• Work instruction
Please repeat the entries word for word and keep the images out.

------

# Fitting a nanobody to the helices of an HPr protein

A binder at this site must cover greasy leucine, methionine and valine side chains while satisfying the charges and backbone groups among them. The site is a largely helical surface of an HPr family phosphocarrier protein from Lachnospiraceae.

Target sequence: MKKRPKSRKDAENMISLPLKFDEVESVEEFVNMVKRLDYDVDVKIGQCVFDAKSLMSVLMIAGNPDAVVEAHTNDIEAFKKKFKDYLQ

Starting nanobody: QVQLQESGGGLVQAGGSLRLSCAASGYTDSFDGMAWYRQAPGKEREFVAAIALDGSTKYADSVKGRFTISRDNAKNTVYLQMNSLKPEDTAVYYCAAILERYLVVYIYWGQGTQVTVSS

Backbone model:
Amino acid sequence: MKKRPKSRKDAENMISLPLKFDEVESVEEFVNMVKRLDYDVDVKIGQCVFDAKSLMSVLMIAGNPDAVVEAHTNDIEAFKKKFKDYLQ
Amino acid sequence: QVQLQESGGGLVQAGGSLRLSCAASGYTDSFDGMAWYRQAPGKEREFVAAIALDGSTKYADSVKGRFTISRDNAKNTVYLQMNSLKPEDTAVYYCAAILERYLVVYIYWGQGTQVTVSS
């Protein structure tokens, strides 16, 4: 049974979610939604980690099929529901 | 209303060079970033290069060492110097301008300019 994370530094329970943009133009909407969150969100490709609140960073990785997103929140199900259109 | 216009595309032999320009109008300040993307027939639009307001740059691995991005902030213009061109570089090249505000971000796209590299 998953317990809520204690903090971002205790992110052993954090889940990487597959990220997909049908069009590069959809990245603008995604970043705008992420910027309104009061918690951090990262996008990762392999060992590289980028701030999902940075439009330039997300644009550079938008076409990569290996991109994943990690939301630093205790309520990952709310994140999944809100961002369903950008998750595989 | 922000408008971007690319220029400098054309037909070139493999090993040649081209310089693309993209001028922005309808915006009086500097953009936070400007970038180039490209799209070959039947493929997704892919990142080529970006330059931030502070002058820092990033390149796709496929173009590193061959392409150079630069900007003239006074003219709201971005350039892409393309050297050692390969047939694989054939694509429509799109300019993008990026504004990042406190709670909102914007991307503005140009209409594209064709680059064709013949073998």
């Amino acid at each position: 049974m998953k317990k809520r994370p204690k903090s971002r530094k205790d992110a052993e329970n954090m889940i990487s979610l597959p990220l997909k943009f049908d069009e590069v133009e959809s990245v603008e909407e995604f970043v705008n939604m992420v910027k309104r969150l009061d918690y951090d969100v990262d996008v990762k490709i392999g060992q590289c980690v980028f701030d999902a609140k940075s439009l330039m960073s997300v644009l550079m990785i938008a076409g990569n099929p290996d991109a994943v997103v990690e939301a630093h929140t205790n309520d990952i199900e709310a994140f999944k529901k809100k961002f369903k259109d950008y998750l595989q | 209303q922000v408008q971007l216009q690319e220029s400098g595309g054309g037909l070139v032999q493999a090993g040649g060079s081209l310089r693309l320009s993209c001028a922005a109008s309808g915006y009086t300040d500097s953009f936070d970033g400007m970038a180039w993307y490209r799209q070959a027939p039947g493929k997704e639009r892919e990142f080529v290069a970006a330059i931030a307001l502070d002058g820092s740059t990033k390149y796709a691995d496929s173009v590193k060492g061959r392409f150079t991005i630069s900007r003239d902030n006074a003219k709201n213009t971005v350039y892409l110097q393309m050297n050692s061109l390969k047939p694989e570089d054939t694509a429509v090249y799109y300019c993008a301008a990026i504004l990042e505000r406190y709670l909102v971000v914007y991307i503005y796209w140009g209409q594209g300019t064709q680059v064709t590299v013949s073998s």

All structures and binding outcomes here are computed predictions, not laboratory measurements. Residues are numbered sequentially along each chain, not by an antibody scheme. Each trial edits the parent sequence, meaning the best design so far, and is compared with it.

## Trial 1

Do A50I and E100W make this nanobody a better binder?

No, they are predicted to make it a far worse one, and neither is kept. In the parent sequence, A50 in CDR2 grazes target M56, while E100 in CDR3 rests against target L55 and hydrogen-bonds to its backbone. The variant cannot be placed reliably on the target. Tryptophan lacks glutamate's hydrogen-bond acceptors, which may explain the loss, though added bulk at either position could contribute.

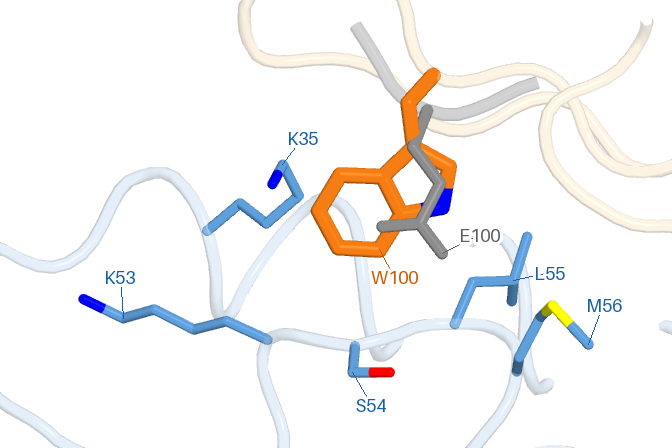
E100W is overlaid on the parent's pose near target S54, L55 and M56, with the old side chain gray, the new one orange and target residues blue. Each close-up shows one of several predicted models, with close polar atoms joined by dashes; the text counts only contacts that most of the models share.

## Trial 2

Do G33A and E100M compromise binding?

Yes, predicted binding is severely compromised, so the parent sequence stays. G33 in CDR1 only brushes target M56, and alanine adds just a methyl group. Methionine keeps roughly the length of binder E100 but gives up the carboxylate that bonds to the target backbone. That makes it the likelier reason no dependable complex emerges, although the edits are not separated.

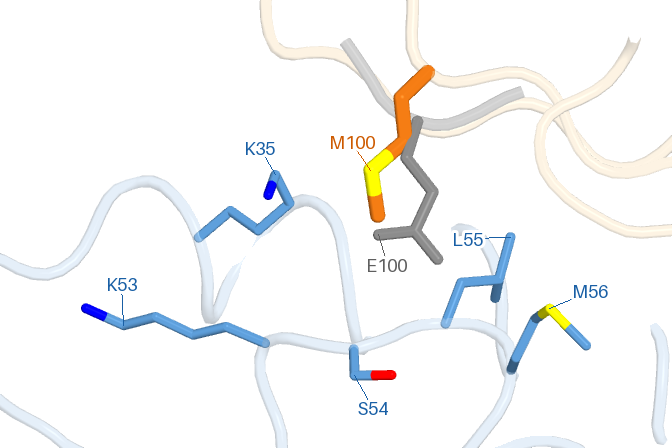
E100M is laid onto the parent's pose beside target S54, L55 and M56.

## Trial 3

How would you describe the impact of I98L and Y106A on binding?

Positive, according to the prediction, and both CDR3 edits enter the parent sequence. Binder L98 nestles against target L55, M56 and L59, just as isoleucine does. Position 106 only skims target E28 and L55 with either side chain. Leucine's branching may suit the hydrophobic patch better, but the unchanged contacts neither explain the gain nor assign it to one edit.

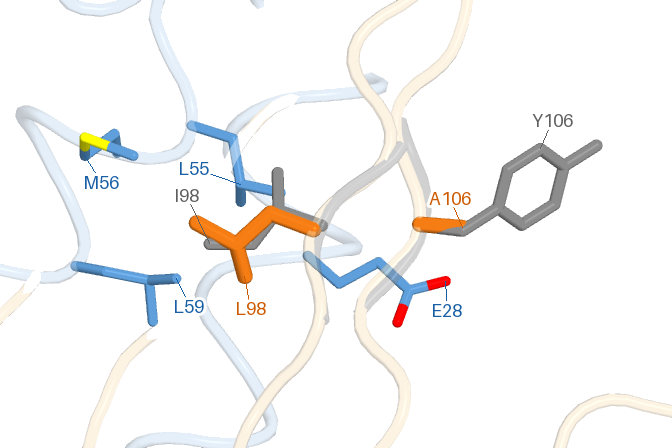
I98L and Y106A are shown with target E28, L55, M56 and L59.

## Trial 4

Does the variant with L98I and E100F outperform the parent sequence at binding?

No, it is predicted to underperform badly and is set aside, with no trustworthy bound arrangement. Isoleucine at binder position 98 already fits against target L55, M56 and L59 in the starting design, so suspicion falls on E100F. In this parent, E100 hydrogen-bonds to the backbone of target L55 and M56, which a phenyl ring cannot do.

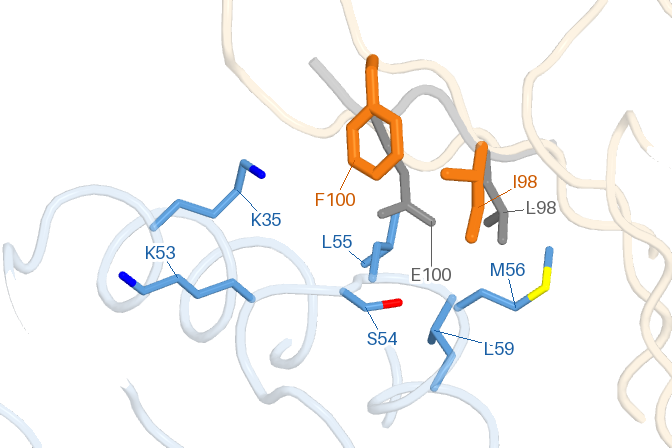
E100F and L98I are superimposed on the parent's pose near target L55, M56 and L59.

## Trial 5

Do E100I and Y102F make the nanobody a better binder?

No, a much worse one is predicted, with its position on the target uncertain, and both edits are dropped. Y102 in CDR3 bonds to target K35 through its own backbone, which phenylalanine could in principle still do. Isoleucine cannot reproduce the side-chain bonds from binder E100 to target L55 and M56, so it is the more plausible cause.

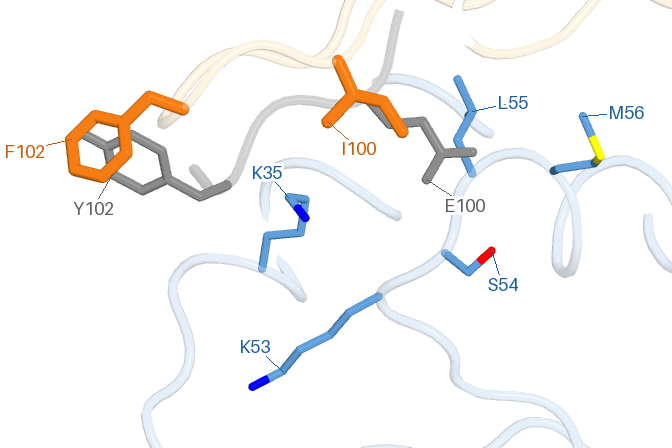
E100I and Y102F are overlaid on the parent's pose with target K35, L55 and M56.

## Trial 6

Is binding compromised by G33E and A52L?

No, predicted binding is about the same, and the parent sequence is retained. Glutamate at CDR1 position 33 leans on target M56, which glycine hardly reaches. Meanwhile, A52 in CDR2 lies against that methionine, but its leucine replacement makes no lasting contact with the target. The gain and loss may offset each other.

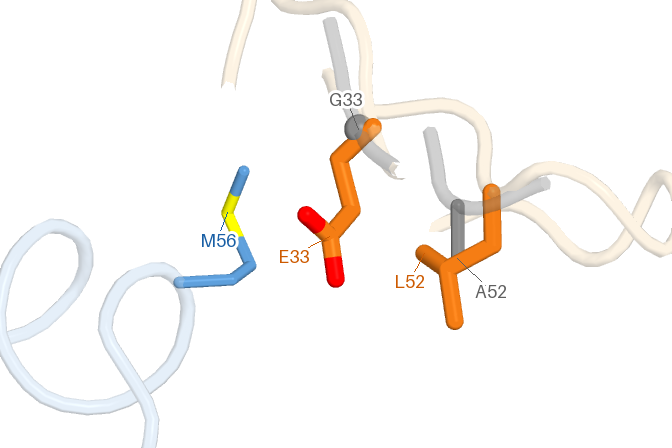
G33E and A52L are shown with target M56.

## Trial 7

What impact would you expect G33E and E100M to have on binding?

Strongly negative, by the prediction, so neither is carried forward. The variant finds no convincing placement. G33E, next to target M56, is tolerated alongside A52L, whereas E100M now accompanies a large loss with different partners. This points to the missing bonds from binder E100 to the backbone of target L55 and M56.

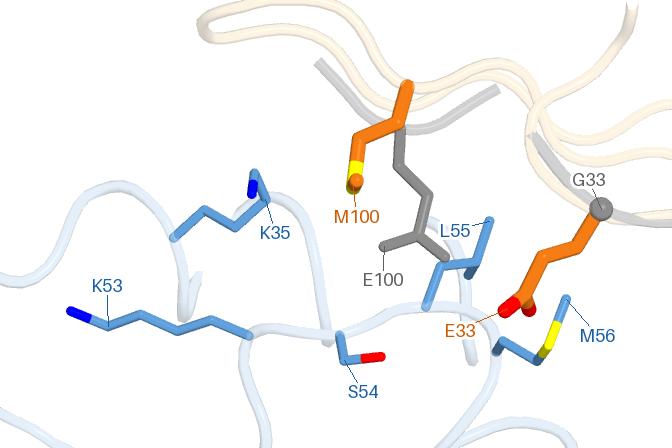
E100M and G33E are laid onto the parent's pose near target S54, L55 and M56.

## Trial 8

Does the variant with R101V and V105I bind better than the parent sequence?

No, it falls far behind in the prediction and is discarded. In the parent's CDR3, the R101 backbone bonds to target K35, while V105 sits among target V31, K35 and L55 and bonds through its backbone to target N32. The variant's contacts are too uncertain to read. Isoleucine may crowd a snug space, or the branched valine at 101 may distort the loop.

------

• Response area
# Fitting a nanobody to the helices of an HPr protein

A binder at this site must cover greasy leucine, methionine and valine side chains while satisfying the charges and backbone groups among them. The site is a largely helical surface of an HPr family phosphocarrier protein from Lachnospiraceae.

Target sequence: MKKRPKSRKDAENMISLPLKFDEVESVEEFVNMVKRLDYDVDVKIGQCVFDAKSLMSVLMIAGNPDAVVEAHTNDIEAFKKKFKDYLQ

Starting nanobody: QVQLQESGGGLVQAGGSLRLSCAASGYTDSFDGMAWYRQAPGKEREFVAAIALDGSTKYADSVKGRFTISRDNAKNTVYLQMNSLKPEDTAVYYCAAILERYLVVYIYWGQGTQVTVSS

Backbone model:
Amino acid sequence: MKKRPKSRKDAENMISLPLKFDEVESVEEFVNMVKRLDYDVDVKIGQCVFDAKSLMSVLMIAGNPDAVVEAHTNDIEAFKKKFKDYLQ
Amino acid sequence: QVQLQESGGGLVQAGGSLRLSCAASGYTDSFDGMAWYRQAPGKEREFVAAIALDGSTKYADSVKGRFTISRDNAKNTVYLQMNSLKPEDTAVYYCAAILERYLVVYIYWGQGTQVTVSS
């Protein structure tokens, strides 16, 4: 049974979610939604980690099929529901 | 209303060079970033290069060492110097301008300019 994370530094329970943009133009909407969150969100490709609140960073990785997103929140199900259109 | 216009595309032999320009109008300040993307027939639009307001740059691995991005902030213009061109570089090249505000971000796209590299 998953317990809520204690903090971002205790992110052993954090889940990487597959990220997909049908069009590069959809990245603008995604970043705008992420910027309104009061918690951090990262996008990762392999060992590289980028701030999902940075439009330039997300644009550079938008076409990569290996991109994943990690939301630093205790309520990952709310994140999944809100961002369903950008998750595989 | 922000408008971007690319220029400098054309037909070139493999090993040649081209310089693309993209001028922005309808915006009086500097953009936070400007970038180039490209799209070959039947493929997704892919990142080529970006330059931030502070002058820092990033390149796709496929173009590193061959392409150079630069900007003239006074003219709201971005350039892409393309050297050692390969047939694989054939694509429509799109300019993008990026504004990042406190709670909102914007991307503005140009209409594209064709680059064709013949073998």
């Amino acid at each position: 049974m998953k317990k809520r994370p204690k903090s971002r530094k205790d992110a052993e329970n954090m889940i990487s979610l597959p990220l997909k943009f049908d069009e590069v133009e959809s990245v603008e909407e995604f970043v705008n939604m992420v910027k309104r969150l009061d918690y951090d969100v990262d996008v990762k490709i392999g060992q590289c980690v980028f701030d999902a609140k940075s439009l330039m960073s997300v644009l550079m990785i938008a076409g990569n099929p290996d991109a994943v997103v990690e939301a630093h929140t205790n309520d990952i199900e709310a994140f999944k529901k809100k961002f369903k259109d950008y998750l595989q | 209303q922000v408008q971007l216009q690319e220029s400098g595309g054309g037909l070139v032999q493999a090993g040649g060079s081209l310089r693309l320009s993209c001028a922005a109008s309808g915006y009086t300040d500097s953009f936070d970033g400007m970038a180039w993307y490209r799209q070959a027939p039947g493929k997704e639009r892919e990142f080529v290069a970006a330059i931030a307001l502070d002058g820092s740059t990033k390149y796709a691995d496929s173009v590193k060492g061959r392409f150079t991005i630069s900007r003239d902030n006074a003219k709201n213009t971005v350039y892409l110097q393309m050297n050692s061109l390969k047939p694989e570089d054939t694509a429509v090249y799109y300019c993008a301008a990026i504004l990042e505000r406190y709670l909102v971000v914007y991307i503005y796209w140009g209409q594209g300019t064709q680059v064709t590299v013949s073998s």

All structures and binding outcomes here are computed predictions, not laboratory measurements. Residues are numbered sequentially along each chain, not by an antibody scheme. Each trial edits the parent sequence, meaning the best design so far, and is compared with it.

## Trial 1

Do A50I and E100W make this nanobody a better binder?

No, they are predicted to make it a far worse one, and neither is kept. In the parent sequence, A50 in CDR2 grazes target M56, while E100 in CDR3 rests against target L55 and hydrogen-bonds to its backbone. The variant cannot be placed reliably on the target. Tryptophan lacks glutamate's hydrogen-bond acceptors, which may explain the loss, though added bulk at either position could contribute.

E100W is overlaid on the parent's pose near target S54, L55 and M56, with the old side chain gray, the new one orange and target residues blue. Each close-up shows one of several predicted models, with close polar atoms joined by dashes; the text counts only contacts that most of the models share.

## Trial 2

Do G33A and E100M compromise binding?

Yes, predicted binding is severely compromised, so the parent sequence stays. G33 in CDR1 only brushes target M56, and alanine adds just a methyl group. Methionine keeps roughly the length of binder E100 but gives up the carboxylate that bonds to the target backbone. That makes it the likelier reason no dependable complex emerges, although the edits are not separated.

E100M is laid onto the parent's pose beside target S54, L55 and M56.

## Trial 3

How would you describe the impact of I98L and Y106A on binding?

Positive, according to the prediction, and both CDR3 edits enter the parent sequence. Binder L98 nestles against target L55, M56 and L59, just as isoleucine does. Position 106 only skims target E28 and L55 with either side chain. Leucine's branching may suit the hydrophobic patch better, but the unchanged contacts neither explain the gain nor assign it to one edit.

I98L and Y106A are shown with target E28, L55, M56 and L59.

## Trial 4

Does the variant with L98I and E100F outperform the parent sequence at binding?

No, it is predicted to underperform badly and is set aside, with no trustworthy bound arrangement. Isoleucine at binder position 98 already fits against target L55, M56 and L59 in the starting design, so suspicion falls on E100F. In this parent, E100 hydrogen-bonds to the backbone of target L55 and M56, which a phenyl ring cannot do.

E100F and L98I are superimposed on the parent's pose near target L55, M56 and L59.

## Trial 5

Do E100I and Y102F make the nanobody a better binder?

No, a much worse one is predicted, with its position on the target uncertain, and both edits are dropped. Y102 in CDR3 bonds to target K35 through its own backbone, which phenylalanine could in principle still do. Isoleucine cannot reproduce the side-chain bonds from binder E100 to target L55 and M56, so it is the more plausible cause.

E100I and Y102F are overlaid on the parent's pose with target K35, L55 and M56.

## Trial 6

Is binding compromised by G33E and A52L?

No, predicted binding is about the same, and the parent sequence is retained. Glutamate at CDR1 position 33 leans on target M56, which glycine hardly reaches. Meanwhile, A52 in CDR2 lies against that methionine, but its leucine replacement makes no lasting contact with the target. The gain and loss may offset each other.

G33E and A52L are shown with target M56.

## Trial 7

What impact would you expect G33E and E100M to have on binding?

Strongly negative, by the prediction, so neither is carried forward. The variant finds no convincing placement. G33E, next to target M56, is tolerated alongside A52L, whereas E100M now accompanies a large loss with different partners. This points to the missing bonds from binder E100 to the backbone of target L55 and M56.

E100M and G33E are laid onto the parent's pose near target S54, L55 and M56.

## Trial 8

Does the variant with R101V and V105I bind better than the parent sequence?

No, it falls far behind in the prediction and is discarded. In the parent's CDR3, the R101 backbone bonds to target K35, while V105 sits among target V31, K35 and L55 and bonds through its backbone to target N32. The variant's contacts are too uncertain to read. Isoleucine may crowd a snug space, or the branched valine at 101 may distort the loop.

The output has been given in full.